Within the entries below, please return exactly the lines from the one with "## Round 7: F50D+D105E" through the one with "## Round 8: G57W+N59L", leaving out any pictures.

SUPPLIED DATA ▸
== == ==

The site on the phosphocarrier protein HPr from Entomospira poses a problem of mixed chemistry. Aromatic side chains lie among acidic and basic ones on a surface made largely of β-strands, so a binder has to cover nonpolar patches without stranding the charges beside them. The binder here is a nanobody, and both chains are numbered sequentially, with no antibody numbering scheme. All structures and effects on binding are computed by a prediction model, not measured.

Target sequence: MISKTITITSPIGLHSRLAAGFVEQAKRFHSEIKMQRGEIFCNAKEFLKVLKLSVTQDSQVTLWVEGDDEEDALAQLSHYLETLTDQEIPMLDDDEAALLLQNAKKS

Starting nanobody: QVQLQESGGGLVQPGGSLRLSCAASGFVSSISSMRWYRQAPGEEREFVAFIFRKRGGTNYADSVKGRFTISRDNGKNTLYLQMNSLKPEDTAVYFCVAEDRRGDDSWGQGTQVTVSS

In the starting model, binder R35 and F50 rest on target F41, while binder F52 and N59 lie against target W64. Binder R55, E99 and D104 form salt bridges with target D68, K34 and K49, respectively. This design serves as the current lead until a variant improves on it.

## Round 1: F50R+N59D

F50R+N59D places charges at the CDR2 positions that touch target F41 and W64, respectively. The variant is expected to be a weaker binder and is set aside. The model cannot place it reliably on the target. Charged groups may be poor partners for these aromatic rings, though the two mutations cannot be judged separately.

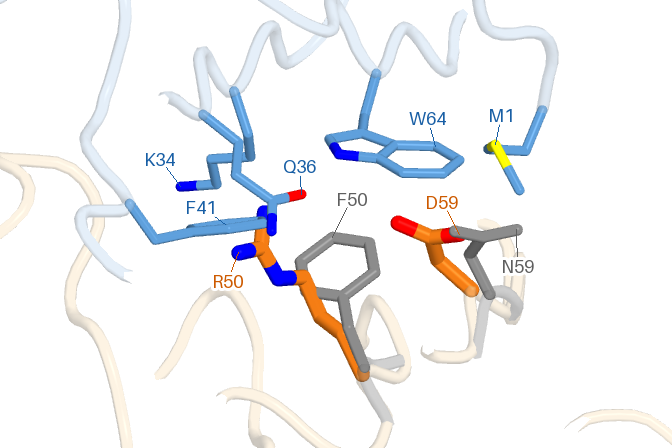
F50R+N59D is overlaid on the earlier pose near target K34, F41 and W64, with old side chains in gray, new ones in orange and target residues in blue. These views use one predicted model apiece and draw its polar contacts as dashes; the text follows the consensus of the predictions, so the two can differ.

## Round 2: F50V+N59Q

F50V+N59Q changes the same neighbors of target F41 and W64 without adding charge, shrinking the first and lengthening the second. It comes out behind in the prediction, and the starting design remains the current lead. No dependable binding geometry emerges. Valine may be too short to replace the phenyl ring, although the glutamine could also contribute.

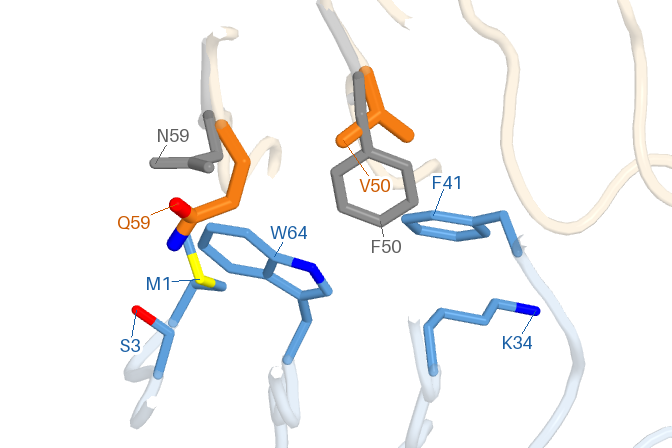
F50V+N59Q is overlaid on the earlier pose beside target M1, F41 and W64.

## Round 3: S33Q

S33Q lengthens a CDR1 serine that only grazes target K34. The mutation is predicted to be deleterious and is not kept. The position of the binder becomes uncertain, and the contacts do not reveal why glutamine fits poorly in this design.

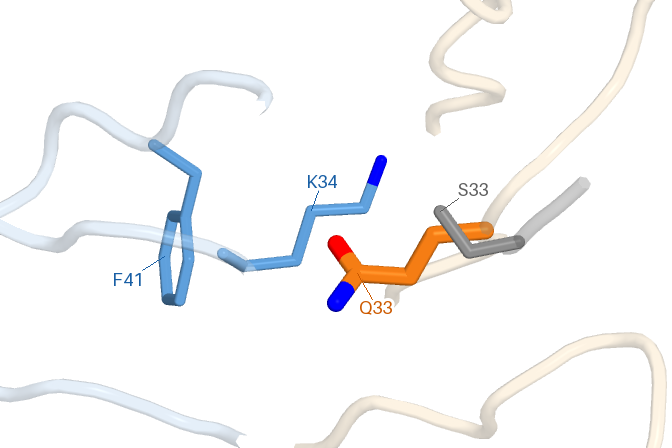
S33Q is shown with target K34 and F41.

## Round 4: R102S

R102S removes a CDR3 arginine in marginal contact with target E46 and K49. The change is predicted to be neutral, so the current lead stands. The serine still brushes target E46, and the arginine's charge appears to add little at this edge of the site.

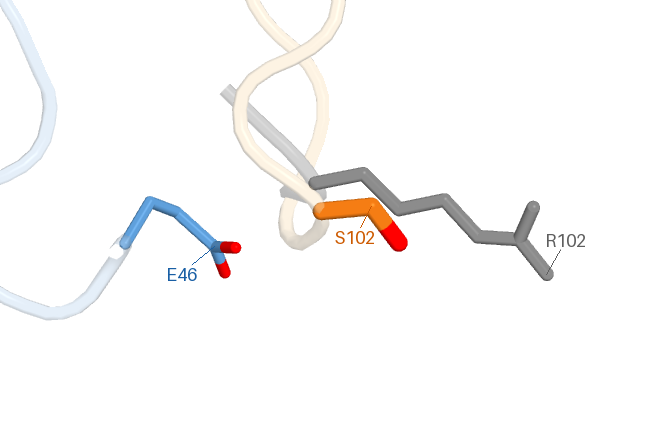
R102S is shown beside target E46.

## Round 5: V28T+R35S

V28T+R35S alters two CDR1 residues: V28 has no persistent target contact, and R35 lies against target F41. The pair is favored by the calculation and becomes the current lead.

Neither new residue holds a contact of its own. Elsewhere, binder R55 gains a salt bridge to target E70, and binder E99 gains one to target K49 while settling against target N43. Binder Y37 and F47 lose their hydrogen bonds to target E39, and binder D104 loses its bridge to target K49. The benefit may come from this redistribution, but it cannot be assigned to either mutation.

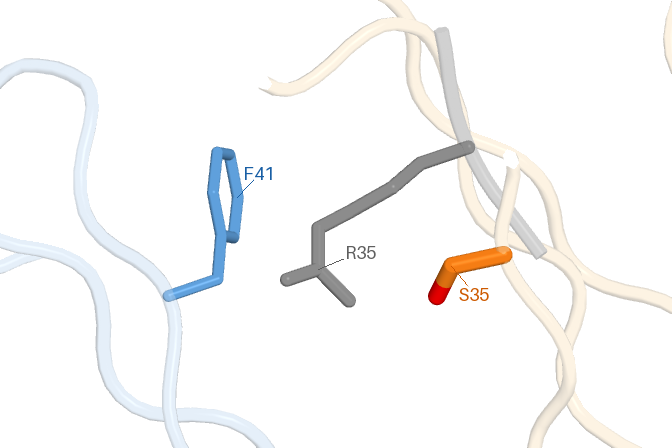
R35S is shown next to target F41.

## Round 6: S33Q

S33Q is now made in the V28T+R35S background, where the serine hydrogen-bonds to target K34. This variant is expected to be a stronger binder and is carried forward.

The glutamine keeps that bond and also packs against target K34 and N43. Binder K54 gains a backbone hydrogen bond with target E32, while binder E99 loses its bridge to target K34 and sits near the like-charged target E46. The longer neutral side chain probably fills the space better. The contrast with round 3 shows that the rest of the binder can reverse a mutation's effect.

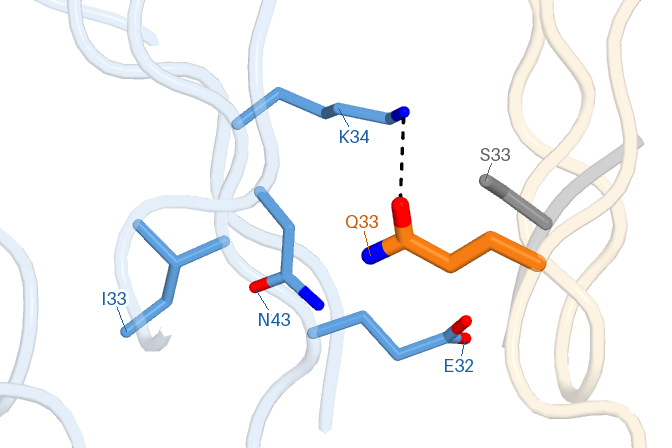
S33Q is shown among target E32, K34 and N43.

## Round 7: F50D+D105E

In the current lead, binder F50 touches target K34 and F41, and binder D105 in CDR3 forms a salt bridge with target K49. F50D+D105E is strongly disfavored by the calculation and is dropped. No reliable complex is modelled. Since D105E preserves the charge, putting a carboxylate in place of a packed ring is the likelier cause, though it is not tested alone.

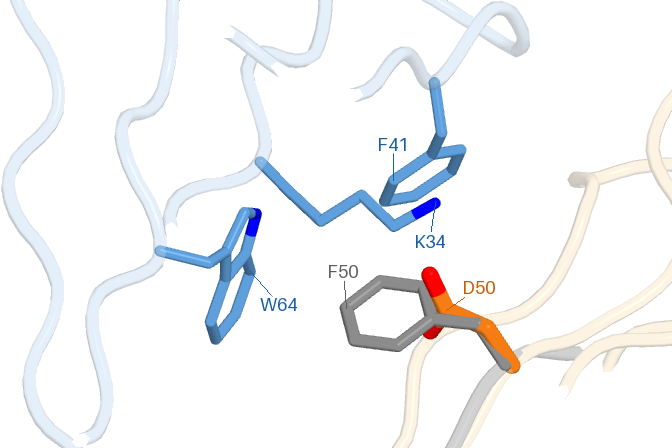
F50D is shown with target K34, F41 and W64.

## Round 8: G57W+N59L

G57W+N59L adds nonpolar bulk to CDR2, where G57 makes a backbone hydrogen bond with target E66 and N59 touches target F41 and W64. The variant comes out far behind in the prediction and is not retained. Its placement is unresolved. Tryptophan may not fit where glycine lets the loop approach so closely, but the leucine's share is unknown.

== == ==

SOLUTION TO THIS TASK ▸
## Round 7: F50D+D105E

In the current lead, binder F50 touches target K34 and F41, and binder D105 in CDR3 forms a salt bridge with target K49. F50D+D105E is strongly disfavored by the calculation and is dropped. No reliable complex is modelled. Since D105E preserves the charge, putting a carboxylate in place of a packed ring is the likelier cause, though it is not tested alone.

F50D is shown with target K34, F41 and W64.

## Round 8: G57W+N59L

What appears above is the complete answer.